Во время войны профессор Кютнер, спасаясь от преследований, с рюкзаком за спиной, в котором лежали смена белья и самые дорогие его сердцу рукописи и книги, кочевал по захолустным городкам и станциям Германии, ночуя в маленьких гостиницах, каждую ночь в другой, и предъявляя при проверках подложные документы. А Улла с незаконнорожденными детьми и со свекровью, носившей на груди нашитую иудейскую звезду, прозябала в глухой саксонской деревушке.

Сейчас профессор Кютнер — уважаемый гражданин Веймара, он работает по своей специальности, преподает. Фрау Улла выпускает одну книгу за другой, трудится в местном отделении Общества германо-советской дружбы. И взрослые дети четы Кютнер наконец стали их законными детьми.

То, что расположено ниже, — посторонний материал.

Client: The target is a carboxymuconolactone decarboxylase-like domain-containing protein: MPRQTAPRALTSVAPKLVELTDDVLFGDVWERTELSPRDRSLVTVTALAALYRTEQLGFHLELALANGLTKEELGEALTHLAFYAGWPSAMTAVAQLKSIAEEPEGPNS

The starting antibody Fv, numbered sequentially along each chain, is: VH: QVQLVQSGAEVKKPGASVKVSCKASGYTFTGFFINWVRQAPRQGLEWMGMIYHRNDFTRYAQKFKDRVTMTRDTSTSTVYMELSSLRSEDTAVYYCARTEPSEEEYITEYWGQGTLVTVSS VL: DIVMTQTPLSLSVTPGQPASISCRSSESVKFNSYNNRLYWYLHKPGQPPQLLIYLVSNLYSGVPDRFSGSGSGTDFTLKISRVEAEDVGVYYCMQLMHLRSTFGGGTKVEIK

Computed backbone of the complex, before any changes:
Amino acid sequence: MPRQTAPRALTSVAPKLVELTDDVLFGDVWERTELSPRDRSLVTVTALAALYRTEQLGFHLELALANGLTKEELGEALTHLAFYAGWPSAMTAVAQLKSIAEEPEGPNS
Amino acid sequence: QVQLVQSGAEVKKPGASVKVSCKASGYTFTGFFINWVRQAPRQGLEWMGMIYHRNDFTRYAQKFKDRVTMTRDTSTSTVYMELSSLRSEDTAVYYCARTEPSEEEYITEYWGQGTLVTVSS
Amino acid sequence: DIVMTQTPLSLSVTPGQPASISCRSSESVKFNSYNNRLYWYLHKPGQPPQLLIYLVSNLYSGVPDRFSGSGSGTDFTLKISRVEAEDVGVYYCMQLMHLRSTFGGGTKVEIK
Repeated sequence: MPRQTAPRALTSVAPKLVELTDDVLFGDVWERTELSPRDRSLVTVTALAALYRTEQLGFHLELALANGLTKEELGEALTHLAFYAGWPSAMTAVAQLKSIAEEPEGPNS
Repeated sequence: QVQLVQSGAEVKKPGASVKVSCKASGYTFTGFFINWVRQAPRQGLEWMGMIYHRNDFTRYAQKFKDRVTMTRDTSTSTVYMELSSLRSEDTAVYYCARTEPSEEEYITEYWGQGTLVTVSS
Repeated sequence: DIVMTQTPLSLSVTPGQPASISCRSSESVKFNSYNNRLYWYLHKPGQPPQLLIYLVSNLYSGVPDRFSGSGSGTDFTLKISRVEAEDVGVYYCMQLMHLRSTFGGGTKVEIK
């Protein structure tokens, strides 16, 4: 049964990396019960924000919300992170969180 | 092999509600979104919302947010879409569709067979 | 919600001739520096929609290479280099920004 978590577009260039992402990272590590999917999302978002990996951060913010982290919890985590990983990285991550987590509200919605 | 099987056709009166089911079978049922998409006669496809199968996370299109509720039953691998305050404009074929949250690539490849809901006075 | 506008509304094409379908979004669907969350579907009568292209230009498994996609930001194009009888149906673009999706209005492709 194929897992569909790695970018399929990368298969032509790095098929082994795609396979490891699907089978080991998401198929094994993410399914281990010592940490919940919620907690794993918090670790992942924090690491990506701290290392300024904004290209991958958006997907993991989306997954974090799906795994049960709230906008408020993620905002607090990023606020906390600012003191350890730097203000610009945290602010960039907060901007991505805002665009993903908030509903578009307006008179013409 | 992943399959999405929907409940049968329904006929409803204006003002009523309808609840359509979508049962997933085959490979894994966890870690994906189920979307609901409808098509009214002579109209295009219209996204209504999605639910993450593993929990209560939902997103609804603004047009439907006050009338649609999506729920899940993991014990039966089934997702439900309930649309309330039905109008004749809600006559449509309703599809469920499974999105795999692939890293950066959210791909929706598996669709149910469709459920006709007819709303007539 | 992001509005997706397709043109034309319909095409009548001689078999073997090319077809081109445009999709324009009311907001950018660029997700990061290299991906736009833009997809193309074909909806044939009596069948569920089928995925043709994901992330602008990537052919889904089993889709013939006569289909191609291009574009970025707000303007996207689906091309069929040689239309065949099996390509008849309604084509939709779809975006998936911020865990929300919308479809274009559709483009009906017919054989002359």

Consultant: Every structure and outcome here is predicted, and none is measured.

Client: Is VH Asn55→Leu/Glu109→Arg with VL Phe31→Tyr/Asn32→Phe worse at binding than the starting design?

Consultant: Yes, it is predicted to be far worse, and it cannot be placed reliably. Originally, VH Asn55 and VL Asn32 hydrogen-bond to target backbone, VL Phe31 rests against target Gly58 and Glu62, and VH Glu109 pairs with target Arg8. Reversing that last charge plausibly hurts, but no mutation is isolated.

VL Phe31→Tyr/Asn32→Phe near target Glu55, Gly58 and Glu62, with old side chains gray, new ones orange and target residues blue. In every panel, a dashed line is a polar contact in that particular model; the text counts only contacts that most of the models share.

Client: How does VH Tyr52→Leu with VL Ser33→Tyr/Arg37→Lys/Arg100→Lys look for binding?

…Кончается восхитительный лес, и вот он, лагерь. Это уныло-огромное плато. Оно заканчивается обрывом, где внизу, окутанная голубоватым туманом, лежит лесистая очаровательная Тюрингия. Плато застроено чистенькими полубарачного типа домиками. И каждый такой домик — жилище дьявола! Вот здесь заключенные проводили свои последние часы перед казнью, здесь был карцер, здесь в подвале казнили… В стены вбиты железные крюки, на эти крюки накидывали петли, и тела людей висели, как туши в мясной лавке, рядом, почти касаясь один другого. Тут же стоит переносный — всего в три ступеньки — эшафот и лежит тяжелая дубина, предназначенная либо для того, чтобы добивать жертву, либо для того, чтобы палач действовал дубиной, а не ногой, выбивая из-под ног казнимого подло низенький переносный эшафот. Простейшая механизация, так сказать!